Suyun sarmalayan serinliğini tüm vücudumda hissettiğimde "tamam işte cennetteyim" dediğim anlardan biriydi. Karaya kadar yüzdüm. Ufacık taşlık bir kumsala vardığımda bu küçük cennetimsi koyu bana hatırlatması için üç çakıl taşı alıp tekneye geri yüzdüm. Öğle yemeğimiz yine makarnaydı.

Siesta sonunda Sığacık limanına doğru yola koyulduk.

Gün Batımı , Sığacık Marina

Marinaya girerken güneş batmak üzereydi.
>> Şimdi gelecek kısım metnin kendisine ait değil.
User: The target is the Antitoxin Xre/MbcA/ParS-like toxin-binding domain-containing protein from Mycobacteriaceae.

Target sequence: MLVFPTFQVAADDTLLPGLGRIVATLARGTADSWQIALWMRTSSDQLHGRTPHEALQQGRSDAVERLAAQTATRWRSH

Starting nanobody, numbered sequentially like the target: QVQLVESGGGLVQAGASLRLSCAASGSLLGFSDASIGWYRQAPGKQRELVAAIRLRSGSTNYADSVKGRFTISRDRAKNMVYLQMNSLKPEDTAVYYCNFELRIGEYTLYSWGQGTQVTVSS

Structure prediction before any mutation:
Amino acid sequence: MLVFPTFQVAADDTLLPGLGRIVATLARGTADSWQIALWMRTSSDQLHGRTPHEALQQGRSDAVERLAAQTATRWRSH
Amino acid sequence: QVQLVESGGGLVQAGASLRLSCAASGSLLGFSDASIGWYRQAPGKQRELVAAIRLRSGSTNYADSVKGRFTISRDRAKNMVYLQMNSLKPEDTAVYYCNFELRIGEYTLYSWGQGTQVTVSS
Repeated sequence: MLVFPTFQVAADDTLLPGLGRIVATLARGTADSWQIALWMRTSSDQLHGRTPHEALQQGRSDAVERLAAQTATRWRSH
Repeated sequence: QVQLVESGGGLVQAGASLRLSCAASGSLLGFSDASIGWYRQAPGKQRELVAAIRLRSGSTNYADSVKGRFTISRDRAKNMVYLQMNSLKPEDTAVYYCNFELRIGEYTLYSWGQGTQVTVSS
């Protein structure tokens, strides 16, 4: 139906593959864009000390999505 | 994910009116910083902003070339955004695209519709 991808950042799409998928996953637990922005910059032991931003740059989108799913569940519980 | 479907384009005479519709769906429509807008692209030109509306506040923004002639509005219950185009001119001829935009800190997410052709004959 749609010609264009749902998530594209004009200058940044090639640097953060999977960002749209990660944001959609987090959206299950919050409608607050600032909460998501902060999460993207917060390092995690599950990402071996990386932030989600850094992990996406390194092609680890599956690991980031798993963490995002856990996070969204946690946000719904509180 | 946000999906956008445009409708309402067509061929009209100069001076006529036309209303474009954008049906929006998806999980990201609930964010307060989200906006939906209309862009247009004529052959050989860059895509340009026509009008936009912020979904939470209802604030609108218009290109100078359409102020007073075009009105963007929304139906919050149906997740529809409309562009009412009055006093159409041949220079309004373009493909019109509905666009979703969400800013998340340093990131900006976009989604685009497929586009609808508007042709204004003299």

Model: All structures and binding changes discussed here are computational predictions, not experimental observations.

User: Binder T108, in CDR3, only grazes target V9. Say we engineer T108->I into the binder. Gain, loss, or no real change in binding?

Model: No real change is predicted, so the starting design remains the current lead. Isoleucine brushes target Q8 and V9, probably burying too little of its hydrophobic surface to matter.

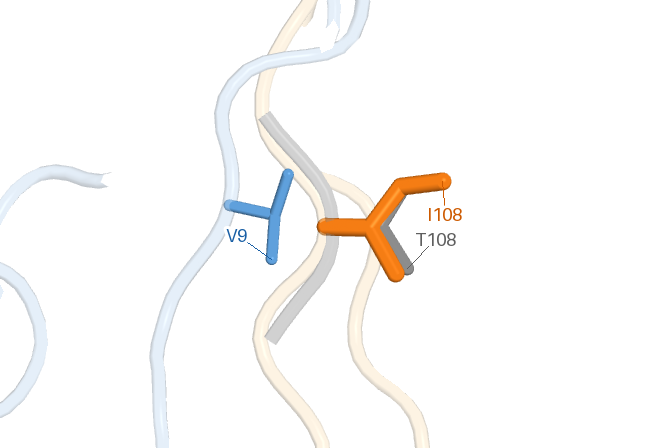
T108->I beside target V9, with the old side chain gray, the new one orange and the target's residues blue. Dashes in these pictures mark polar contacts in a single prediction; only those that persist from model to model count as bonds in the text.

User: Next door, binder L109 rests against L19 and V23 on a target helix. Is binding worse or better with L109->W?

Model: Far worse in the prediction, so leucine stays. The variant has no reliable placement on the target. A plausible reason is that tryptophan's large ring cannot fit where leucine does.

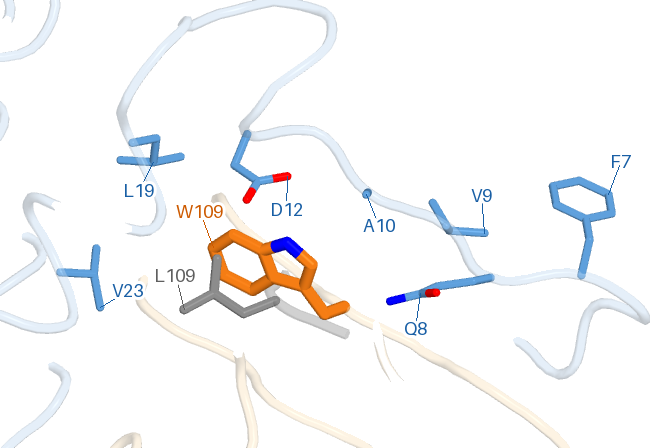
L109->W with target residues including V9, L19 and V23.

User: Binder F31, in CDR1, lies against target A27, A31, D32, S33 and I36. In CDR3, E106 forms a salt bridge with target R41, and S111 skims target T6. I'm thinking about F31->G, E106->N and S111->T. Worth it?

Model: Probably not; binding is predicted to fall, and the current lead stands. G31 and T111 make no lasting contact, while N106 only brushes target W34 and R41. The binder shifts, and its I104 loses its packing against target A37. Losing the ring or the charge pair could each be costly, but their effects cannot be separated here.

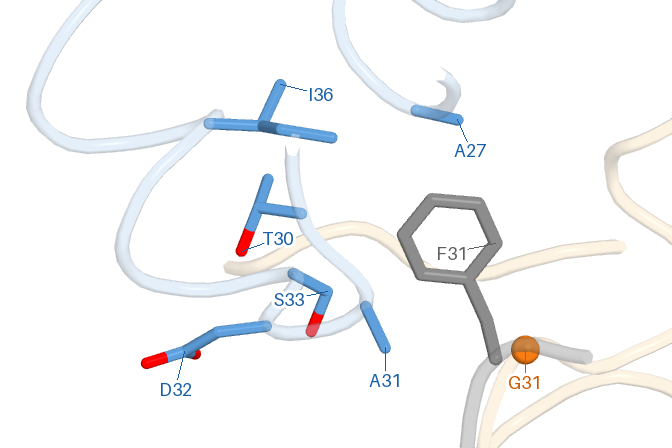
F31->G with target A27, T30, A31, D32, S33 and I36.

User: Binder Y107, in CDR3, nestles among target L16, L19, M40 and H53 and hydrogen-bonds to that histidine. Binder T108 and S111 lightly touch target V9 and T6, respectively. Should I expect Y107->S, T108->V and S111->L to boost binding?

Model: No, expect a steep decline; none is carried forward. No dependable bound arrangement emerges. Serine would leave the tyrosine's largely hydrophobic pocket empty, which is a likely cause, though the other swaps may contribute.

Tekneyi bağlayıp karaya ayak bastığımızda ise yer gök alev almıştı sanki. Gökyüzünün kızıllığı bembeyaz teknelere tatlı bir pembelik veriyordu marinada. Deniz kıpkırmızıydı.

Marina yaşamının ne kadar huzurlu ve yavaş olduğunu gördüm bu dört gün içinde. Tekne sahipleri güler yüzlü, herkes sabahları birbirine günaydın diyor tanımasa da. Kimsenin acelesi yok gibi. Sığacık da farklı değildi. Hatta daha yerleşik bir yapısı var gibiydi. İnsanlar yaşıyordu bu marinada. Birbirlerine aşinaydılar. Ayak üstü sohbetler oluyordu pontoonlarda. Kendimi bu resmin içinde hayal ettim. Hayatımın bu olmasını istedim Sığacık gün batımında. Deniz, rüzgar, tekneler ve marina ile çevrili bir hayat.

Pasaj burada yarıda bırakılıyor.